● Record excerpts
* * *

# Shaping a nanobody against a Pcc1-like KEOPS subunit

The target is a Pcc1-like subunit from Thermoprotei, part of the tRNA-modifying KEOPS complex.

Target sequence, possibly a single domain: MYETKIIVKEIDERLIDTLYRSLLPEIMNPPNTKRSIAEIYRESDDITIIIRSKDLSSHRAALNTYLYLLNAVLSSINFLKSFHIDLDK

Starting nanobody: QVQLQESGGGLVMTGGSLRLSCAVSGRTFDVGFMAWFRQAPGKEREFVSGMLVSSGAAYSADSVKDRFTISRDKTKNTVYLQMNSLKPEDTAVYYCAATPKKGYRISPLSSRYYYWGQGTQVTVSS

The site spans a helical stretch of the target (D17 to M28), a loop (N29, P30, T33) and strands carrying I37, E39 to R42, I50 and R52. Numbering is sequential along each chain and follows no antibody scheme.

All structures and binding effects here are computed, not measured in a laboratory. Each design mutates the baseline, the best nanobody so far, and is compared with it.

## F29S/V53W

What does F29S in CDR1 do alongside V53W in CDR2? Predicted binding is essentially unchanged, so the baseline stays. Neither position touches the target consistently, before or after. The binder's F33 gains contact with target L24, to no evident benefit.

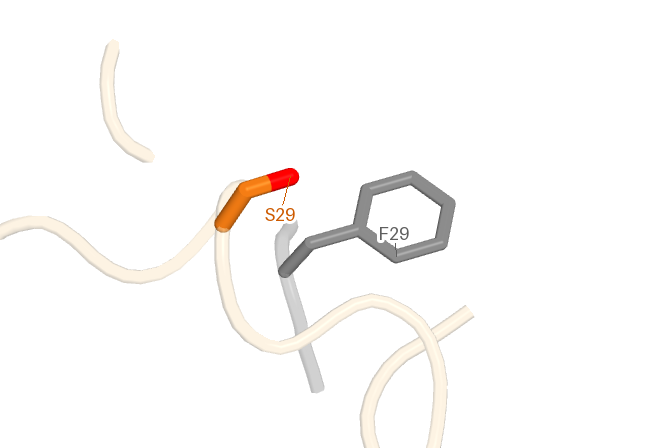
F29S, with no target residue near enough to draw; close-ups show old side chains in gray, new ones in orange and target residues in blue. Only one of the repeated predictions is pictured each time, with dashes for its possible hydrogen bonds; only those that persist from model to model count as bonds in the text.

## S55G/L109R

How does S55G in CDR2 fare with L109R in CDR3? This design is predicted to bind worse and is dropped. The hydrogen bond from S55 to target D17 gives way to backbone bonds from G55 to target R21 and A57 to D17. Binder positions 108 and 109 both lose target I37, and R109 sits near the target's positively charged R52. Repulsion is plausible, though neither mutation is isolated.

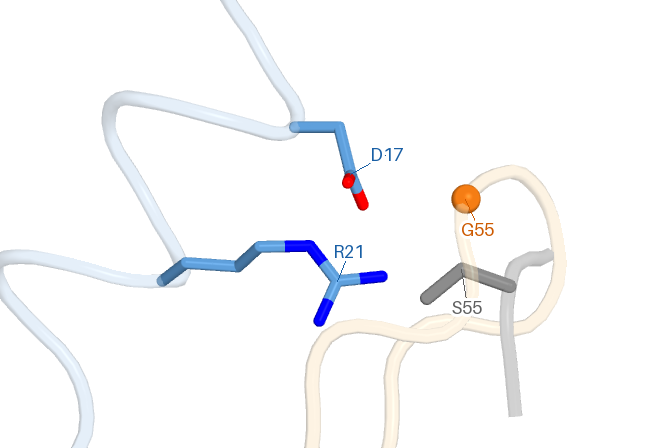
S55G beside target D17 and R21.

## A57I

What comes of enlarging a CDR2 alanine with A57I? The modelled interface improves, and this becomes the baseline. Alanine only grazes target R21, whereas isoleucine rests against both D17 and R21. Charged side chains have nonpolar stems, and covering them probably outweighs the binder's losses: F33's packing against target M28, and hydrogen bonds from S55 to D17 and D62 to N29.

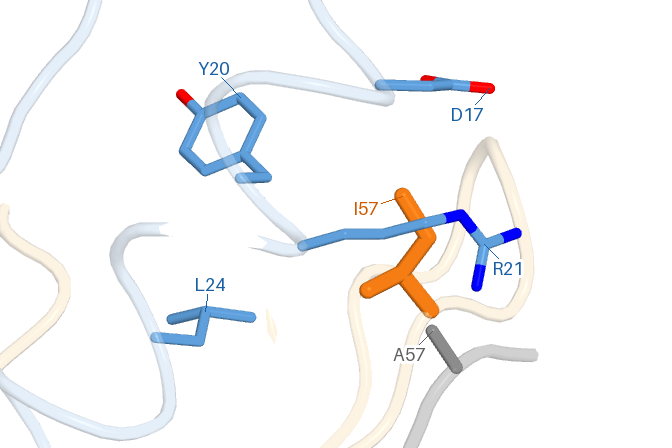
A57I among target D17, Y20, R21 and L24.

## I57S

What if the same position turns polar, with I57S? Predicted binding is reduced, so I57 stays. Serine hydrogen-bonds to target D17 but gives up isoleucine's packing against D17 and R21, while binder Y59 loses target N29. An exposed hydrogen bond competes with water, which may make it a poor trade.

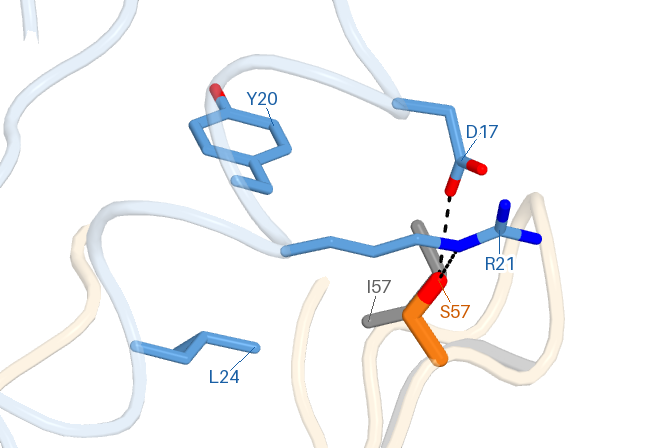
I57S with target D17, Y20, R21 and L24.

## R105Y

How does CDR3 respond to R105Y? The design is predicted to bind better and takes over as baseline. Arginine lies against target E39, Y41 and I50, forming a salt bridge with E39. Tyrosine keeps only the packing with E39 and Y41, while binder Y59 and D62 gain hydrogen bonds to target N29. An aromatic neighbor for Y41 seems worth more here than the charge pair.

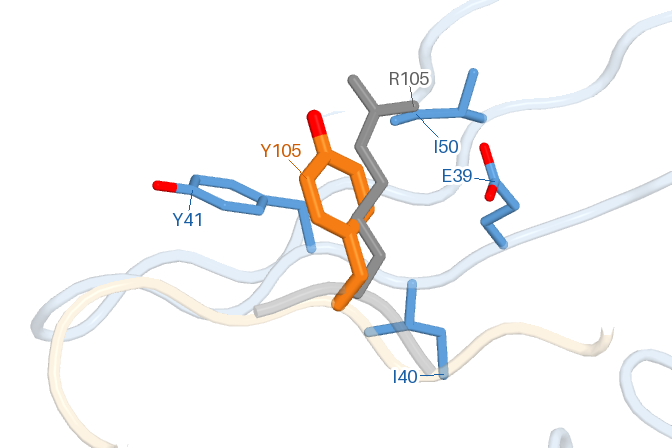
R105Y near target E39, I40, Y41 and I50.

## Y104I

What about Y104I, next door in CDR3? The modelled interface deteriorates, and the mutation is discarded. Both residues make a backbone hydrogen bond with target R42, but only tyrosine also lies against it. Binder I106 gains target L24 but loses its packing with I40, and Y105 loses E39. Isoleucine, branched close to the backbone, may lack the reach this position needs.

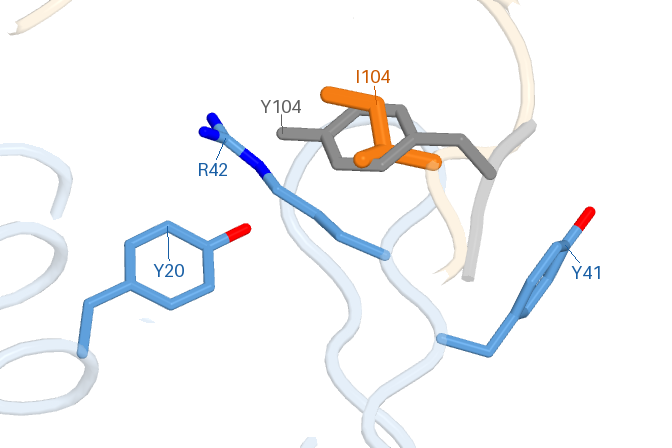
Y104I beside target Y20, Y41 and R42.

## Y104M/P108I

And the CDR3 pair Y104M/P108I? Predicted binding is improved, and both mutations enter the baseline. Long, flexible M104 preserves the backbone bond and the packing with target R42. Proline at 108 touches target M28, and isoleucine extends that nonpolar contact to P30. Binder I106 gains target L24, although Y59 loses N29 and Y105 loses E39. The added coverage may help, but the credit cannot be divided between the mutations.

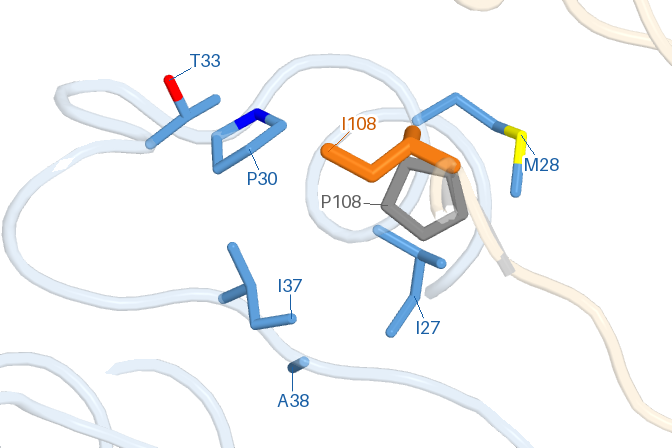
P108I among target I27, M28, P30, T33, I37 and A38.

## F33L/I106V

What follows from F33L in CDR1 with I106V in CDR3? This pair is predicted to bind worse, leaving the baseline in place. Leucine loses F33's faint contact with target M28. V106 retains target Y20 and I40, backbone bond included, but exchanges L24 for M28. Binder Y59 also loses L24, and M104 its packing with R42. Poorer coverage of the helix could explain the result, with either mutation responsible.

* * *

● Exercise aim
Identify the lines above that contain the word "nanobody", then copy them.

● Written response
# Shaping a nanobody against a Pcc1-like KEOPS subunit
Starting nanobody: QVQLQESGGGLVMTGGSLRLSCAVSGRTFDVGFMAWFRQAPGKEREFVSGMLVSSGAAYSADSVKDRFTISRDKTKNTVYLQMNSLKPEDTAVYYCAATPKKGYRISPLSSRYYYWGQGTQVTVSS
All structures and binding effects here are computed, not measured in a laboratory. Each design mutates the baseline, the best nanobody so far, and is compared with it.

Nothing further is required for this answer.